## WHAT IS BEING ASKED
Everything from the line containing "Solution: No, it" to the end of the records should be reproduced exactly, and nothing before it.
== Segment start ==
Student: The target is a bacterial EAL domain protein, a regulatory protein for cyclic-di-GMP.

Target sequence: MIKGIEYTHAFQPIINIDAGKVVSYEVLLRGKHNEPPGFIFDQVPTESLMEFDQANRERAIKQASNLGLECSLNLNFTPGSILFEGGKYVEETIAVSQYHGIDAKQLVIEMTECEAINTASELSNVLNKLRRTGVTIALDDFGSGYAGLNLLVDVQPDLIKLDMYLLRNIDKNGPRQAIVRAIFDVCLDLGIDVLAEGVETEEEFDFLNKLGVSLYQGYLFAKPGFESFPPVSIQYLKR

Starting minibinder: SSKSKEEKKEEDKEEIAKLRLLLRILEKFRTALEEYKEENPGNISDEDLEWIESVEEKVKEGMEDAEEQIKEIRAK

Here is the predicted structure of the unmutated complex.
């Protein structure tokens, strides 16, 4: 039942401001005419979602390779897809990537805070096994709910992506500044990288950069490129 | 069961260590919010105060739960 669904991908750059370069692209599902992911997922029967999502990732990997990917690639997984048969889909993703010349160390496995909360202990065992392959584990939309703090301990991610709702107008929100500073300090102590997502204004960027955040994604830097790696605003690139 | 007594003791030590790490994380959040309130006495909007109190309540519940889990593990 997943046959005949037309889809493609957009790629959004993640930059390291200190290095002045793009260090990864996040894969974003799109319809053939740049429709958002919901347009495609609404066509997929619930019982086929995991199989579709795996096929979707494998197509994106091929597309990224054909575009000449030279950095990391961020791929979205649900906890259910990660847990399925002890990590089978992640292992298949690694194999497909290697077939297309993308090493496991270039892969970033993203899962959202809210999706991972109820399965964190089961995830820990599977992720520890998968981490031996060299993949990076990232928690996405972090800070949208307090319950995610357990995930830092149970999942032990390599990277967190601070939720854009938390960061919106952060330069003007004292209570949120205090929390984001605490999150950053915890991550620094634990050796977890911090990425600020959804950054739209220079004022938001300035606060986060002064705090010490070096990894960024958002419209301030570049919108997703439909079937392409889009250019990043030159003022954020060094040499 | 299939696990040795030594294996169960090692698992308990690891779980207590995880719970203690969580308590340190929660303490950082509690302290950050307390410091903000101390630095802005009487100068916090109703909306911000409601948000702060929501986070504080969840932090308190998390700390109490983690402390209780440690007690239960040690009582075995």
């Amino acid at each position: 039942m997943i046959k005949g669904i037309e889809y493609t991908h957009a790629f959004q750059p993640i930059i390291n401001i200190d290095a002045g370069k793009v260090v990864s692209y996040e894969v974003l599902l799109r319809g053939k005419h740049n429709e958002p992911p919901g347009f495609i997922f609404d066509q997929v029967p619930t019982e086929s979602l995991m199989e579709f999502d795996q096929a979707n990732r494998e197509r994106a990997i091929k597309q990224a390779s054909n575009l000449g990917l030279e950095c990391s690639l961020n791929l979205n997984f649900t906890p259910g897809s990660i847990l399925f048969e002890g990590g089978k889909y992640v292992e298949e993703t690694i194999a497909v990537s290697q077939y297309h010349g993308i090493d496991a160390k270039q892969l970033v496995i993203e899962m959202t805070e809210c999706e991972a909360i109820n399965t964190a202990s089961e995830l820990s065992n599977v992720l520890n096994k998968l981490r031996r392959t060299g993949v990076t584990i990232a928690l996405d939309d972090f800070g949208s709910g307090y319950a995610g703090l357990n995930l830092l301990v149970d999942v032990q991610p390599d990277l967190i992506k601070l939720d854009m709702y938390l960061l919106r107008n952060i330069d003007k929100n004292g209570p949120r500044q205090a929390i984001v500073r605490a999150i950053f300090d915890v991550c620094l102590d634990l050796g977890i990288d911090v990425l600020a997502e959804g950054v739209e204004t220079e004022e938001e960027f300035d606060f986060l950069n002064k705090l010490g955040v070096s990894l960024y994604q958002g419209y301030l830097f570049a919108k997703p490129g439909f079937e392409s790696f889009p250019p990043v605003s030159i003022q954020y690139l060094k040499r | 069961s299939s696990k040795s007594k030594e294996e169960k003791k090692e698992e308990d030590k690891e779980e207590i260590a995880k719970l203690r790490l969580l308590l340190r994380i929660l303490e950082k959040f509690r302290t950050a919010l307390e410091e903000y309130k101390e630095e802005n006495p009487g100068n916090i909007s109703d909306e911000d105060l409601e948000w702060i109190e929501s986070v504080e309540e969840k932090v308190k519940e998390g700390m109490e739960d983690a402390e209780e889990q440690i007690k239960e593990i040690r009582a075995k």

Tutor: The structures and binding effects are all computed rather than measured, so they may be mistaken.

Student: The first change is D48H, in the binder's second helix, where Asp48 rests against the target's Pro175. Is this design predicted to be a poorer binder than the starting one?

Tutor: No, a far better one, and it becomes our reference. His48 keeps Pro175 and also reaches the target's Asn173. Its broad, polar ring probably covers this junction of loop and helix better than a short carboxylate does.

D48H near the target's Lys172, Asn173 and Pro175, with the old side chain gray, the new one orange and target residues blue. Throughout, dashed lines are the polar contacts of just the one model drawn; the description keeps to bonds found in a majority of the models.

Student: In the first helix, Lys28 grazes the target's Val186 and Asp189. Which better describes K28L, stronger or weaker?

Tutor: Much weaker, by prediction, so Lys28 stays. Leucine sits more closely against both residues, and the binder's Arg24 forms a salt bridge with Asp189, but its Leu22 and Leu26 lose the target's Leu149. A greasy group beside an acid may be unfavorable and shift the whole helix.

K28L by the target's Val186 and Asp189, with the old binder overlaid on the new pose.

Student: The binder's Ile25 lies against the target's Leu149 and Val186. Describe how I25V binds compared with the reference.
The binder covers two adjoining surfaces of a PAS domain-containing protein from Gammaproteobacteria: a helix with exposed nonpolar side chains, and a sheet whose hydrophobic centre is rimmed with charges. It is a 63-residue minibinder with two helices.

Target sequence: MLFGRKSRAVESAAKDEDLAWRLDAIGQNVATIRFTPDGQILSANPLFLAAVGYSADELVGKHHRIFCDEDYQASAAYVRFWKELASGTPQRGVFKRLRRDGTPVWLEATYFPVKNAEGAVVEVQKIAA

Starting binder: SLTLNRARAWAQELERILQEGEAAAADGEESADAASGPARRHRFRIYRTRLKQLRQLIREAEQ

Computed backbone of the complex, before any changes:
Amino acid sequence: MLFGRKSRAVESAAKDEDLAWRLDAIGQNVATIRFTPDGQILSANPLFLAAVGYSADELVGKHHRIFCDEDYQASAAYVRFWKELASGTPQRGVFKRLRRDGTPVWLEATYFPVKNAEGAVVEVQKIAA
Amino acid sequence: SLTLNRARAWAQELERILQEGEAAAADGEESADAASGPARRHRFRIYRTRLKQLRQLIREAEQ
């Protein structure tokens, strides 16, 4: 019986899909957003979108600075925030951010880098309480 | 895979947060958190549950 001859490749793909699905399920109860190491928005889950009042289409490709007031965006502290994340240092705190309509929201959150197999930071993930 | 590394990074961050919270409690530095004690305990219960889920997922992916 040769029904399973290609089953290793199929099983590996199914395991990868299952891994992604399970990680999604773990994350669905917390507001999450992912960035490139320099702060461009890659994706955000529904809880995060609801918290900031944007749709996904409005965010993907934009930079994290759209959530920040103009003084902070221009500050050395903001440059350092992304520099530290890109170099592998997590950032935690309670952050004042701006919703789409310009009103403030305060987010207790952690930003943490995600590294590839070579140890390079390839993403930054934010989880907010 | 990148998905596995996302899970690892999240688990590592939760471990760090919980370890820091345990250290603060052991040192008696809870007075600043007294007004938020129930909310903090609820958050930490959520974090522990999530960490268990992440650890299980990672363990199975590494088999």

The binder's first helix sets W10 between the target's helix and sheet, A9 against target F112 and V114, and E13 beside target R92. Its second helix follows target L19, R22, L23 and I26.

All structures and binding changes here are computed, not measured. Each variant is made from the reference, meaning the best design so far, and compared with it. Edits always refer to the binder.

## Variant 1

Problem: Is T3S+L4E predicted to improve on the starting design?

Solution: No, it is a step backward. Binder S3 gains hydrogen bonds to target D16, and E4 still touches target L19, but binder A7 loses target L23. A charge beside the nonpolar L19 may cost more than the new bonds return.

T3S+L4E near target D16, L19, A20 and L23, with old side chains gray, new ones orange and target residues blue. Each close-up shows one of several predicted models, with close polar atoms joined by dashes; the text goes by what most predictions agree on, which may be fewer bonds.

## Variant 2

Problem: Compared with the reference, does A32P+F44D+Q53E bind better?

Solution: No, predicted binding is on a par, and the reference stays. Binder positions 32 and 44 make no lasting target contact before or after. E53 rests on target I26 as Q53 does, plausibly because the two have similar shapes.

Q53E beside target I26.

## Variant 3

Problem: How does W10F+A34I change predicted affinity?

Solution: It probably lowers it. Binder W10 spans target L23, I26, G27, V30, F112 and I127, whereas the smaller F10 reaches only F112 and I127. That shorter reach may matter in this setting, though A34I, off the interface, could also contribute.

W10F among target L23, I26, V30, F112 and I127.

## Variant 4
== Segment end ==
## SOLUTION FOR THIS TASK
Solution: No, it is a step backward. Binder S3 gains hydrogen bonds to target D16, and E4 still touches target L19, but binder A7 loses target L23. A charge beside the nonpolar L19 may cost more than the new bonds return.

T3S+L4E near target D16, L19, A20 and L23, with old side chains gray, new ones orange and target residues blue. Each close-up shows one of several predicted models, with close polar atoms joined by dashes; the text goes by what most predictions agree on, which may be fewer bonds.

## Variant 2

Problem: Compared with the reference, does A32P+F44D+Q53E bind better?

Solution: No, predicted binding is on a par, and the reference stays. Binder positions 32 and 44 make no lasting target contact before or after. E53 rests on target I26 as Q53 does, plausibly because the two have similar shapes.

Q53E beside target I26.

## Variant 3

Problem: How does W10F+A34I change predicted affinity?

Solution: It probably lowers it. Binder W10 spans target L23, I26, G27, V30, F112 and I127, whereas the smaller F10 reaches only F112 and I127. That shorter reach may matter in this setting, though A34I, off the interface, could also contribute.

W10F among target L23, I26, V30, F112 and I127.

## Variant 4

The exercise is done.